__TASK OBJECTIVE__
A faithful, complete copy of the entries is the sole expected answer.

── ENTRIES SUPPLIED

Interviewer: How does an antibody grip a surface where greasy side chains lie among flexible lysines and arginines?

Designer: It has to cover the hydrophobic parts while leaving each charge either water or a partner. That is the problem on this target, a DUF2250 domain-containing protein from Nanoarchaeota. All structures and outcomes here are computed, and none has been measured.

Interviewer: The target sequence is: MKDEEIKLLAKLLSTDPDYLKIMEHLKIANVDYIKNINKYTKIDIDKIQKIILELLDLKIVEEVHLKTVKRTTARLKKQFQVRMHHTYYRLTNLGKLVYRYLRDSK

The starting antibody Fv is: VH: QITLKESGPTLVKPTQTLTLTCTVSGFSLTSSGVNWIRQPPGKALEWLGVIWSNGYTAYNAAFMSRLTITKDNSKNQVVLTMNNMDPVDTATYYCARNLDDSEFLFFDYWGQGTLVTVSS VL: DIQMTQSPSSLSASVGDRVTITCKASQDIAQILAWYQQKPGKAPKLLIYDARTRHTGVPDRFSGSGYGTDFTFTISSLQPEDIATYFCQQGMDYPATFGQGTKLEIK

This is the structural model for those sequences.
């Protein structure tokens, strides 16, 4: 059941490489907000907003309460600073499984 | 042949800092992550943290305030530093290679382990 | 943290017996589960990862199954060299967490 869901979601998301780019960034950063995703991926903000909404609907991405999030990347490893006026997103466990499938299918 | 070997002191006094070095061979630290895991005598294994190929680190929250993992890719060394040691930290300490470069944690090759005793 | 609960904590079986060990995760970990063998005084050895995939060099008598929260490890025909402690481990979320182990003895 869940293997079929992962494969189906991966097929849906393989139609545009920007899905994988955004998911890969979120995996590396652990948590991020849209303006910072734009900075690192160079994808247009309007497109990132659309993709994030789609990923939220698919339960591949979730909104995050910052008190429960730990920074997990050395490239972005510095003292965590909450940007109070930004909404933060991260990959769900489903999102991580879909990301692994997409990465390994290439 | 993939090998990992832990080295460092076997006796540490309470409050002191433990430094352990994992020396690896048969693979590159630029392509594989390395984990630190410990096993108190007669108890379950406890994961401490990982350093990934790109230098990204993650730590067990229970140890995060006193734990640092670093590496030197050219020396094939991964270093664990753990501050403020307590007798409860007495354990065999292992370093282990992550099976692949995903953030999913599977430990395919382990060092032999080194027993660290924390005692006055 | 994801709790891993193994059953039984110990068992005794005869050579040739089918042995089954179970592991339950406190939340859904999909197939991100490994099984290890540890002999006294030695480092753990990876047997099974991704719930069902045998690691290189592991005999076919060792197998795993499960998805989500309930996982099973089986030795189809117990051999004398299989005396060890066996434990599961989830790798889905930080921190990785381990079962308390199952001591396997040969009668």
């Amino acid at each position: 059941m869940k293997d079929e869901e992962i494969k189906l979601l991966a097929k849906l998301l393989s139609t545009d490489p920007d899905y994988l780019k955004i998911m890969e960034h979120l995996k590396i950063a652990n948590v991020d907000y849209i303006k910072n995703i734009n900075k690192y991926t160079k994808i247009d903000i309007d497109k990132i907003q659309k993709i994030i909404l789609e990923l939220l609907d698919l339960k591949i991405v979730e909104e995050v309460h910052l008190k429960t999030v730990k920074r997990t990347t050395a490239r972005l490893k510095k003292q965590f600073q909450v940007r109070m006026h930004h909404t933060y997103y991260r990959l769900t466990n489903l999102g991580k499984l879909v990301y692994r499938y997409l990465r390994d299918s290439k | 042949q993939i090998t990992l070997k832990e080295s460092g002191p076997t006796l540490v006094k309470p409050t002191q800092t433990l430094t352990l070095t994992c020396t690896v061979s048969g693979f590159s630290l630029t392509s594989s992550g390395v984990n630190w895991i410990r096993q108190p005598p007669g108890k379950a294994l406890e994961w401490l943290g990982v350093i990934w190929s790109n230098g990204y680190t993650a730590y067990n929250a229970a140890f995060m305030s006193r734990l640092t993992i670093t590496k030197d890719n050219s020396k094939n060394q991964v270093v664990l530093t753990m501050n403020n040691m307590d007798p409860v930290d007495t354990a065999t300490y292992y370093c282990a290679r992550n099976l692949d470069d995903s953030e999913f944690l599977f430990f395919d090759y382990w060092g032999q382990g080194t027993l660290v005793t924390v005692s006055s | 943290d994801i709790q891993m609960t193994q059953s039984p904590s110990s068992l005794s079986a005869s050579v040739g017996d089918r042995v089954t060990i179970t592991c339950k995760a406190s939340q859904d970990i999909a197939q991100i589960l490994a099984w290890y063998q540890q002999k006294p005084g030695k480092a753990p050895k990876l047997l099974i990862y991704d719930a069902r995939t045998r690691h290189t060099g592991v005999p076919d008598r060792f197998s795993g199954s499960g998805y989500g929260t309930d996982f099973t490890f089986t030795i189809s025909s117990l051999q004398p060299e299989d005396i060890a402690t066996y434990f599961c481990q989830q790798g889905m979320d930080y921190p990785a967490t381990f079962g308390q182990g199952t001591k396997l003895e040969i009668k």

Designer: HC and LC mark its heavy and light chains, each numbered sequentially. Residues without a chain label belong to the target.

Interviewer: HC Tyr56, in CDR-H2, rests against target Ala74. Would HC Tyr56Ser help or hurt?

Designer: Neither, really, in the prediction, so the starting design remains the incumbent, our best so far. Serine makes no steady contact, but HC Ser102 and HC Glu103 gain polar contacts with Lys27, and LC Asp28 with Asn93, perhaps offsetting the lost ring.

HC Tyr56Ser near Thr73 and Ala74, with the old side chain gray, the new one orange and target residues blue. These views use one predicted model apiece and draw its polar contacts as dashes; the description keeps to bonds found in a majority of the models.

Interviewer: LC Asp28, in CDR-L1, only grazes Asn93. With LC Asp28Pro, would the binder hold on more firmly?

────

__SOLUTION FOR THIS EXERCISE__
Interviewer: How does an antibody grip a surface where greasy side chains lie among flexible lysines and arginines?

Designer: It has to cover the hydrophobic parts while leaving each charge either water or a partner. That is the problem on this target, a DUF2250 domain-containing protein from Nanoarchaeota. All structures and outcomes here are computed, and none has been measured.

Interviewer: The target sequence is: MKDEEIKLLAKLLSTDPDYLKIMEHLKIANVDYIKNINKYTKIDIDKIQKIILELLDLKIVEEVHLKTVKRTTARLKKQFQVRMHHTYYRLTNLGKLVYRYLRDSK

The starting antibody Fv is: VH: QITLKESGPTLVKPTQTLTLTCTVSGFSLTSSGVNWIRQPPGKALEWLGVIWSNGYTAYNAAFMSRLTITKDNSKNQVVLTMNNMDPVDTATYYCARNLDDSEFLFFDYWGQGTLVTVSS VL: DIQMTQSPSSLSASVGDRVTITCKASQDIAQILAWYQQKPGKAPKLLIYDARTRHTGVPDRFSGSGYGTDFTFTISSLQPEDIATYFCQQGMDYPATFGQGTKLEIK

This is the structural model for those sequences.
């Protein structure tokens, strides 16, 4: 059941490489907000907003309460600073499984 | 042949800092992550943290305030530093290679382990 | 943290017996589960990862199954060299967490 869901979601998301780019960034950063995703991926903000909404609907991405999030990347490893006026997103466990499938299918 | 070997002191006094070095061979630290895991005598294994190929680190929250993992890719060394040691930290300490470069944690090759005793 | 609960904590079986060990995760970990063998005084050895995939060099008598929260490890025909402690481990979320182990003895 869940293997079929992962494969189906991966097929849906393989139609545009920007899905994988955004998911890969979120995996590396652990948590991020849209303006910072734009900075690192160079994808247009309007497109990132659309993709994030789609990923939220698919339960591949979730909104995050910052008190429960730990920074997990050395490239972005510095003292965590909450940007109070930004909404933060991260990959769900489903999102991580879909990301692994997409990465390994290439 | 993939090998990992832990080295460092076997006796540490309470409050002191433990430094352990994992020396690896048969693979590159630029392509594989390395984990630190410990096993108190007669108890379950406890994961401490990982350093990934790109230098990204993650730590067990229970140890995060006193734990640092670093590496030197050219020396094939991964270093664990753990501050403020307590007798409860007495354990065999292992370093282990992550099976692949995903953030999913599977430990395919382990060092032999080194027993660290924390005692006055 | 994801709790891993193994059953039984110990068992005794005869050579040739089918042995089954179970592991339950406190939340859904999909197939991100490994099984290890540890002999006294030695480092753990990876047997099974991704719930069902045998690691290189592991005999076919060792197998795993499960998805989500309930996982099973089986030795189809117990051999004398299989005396060890066996434990599961989830790798889905930080921190990785381990079962308390199952001591396997040969009668």
């Amino acid at each position: 059941m869940k293997d079929e869901e992962i494969k189906l979601l991966a097929k849906l998301l393989s139609t545009d490489p920007d899905y994988l780019k955004i998911m890969e960034h979120l995996k590396i950063a652990n948590v991020d907000y849209i303006k910072n995703i734009n900075k690192y991926t160079k994808i247009d903000i309007d497109k990132i907003q659309k993709i994030i909404l789609e990923l939220l609907d698919l339960k591949i991405v979730e909104e995050v309460h910052l008190k429960t999030v730990k920074r997990t990347t050395a490239r972005l490893k510095k003292q965590f600073q909450v940007r109070m006026h930004h909404t933060y997103y991260r990959l769900t466990n489903l999102g991580k499984l879909v990301y692994r499938y997409l990465r390994d299918s290439k | 042949q993939i090998t990992l070997k832990e080295s460092g002191p076997t006796l540490v006094k309470p409050t002191q800092t433990l430094t352990l070095t994992c020396t690896v061979s048969g693979f590159s630290l630029t392509s594989s992550g390395v984990n630190w895991i410990r096993q108190p005598p007669g108890k379950a294994l406890e994961w401490l943290g990982v350093i990934w190929s790109n230098g990204y680190t993650a730590y067990n929250a229970a140890f995060m305030s006193r734990l640092t993992i670093t590496k030197d890719n050219s020396k094939n060394q991964v270093v664990l530093t753990m501050n403020n040691m307590d007798p409860v930290d007495t354990a065999t300490y292992y370093c282990a290679r992550n099976l692949d470069d995903s953030e999913f944690l599977f430990f395919d090759y382990w060092g032999q382990g080194t027993l660290v005793t924390v005692s006055s | 943290d994801i709790q891993m609960t193994q059953s039984p904590s110990s068992l005794s079986a005869s050579v040739g017996d089918r042995v089954t060990i179970t592991c339950k995760a406190s939340q859904d970990i999909a197939q991100i589960l490994a099984w290890y063998q540890q002999k006294p005084g030695k480092a753990p050895k990876l047997l099974i990862y991704d719930a069902r995939t045998r690691h290189t060099g592991v005999p076919d008598r060792f197998s795993g199954s499960g998805y989500g929260t309930d996982f099973t490890f089986t030795i189809s025909s117990l051999q004398p060299e299989d005396i060890a402690t066996y434990f599961c481990q989830q790798g889905m979320d930080y921190p990785a967490t381990f079962g308390q182990g199952t001591k396997l003895e040969i009668k």

Designer: HC and LC mark its heavy and light chains, each numbered sequentially. Residues without a chain label belong to the target.

Interviewer: HC Tyr56, in CDR-H2, rests against target Ala74. Would HC Tyr56Ser help or hurt?

Designer: Neither, really, in the prediction, so the starting design remains the incumbent, our best so far. Serine makes no steady contact, but HC Ser102 and HC Glu103 gain polar contacts with Lys27, and LC Asp28 with Asn93, perhaps offsetting the lost ring.

HC Tyr56Ser near Thr73 and Ala74, with the old side chain gray, the new one orange and target residues blue. These views use one predicted model apiece and draw its polar contacts as dashes; the description keeps to bonds found in a majority of the models.

Interviewer: LC Asp28, in CDR-L1, only grazes Asn93. With LC Asp28Pro, would the binder hold on more firmly?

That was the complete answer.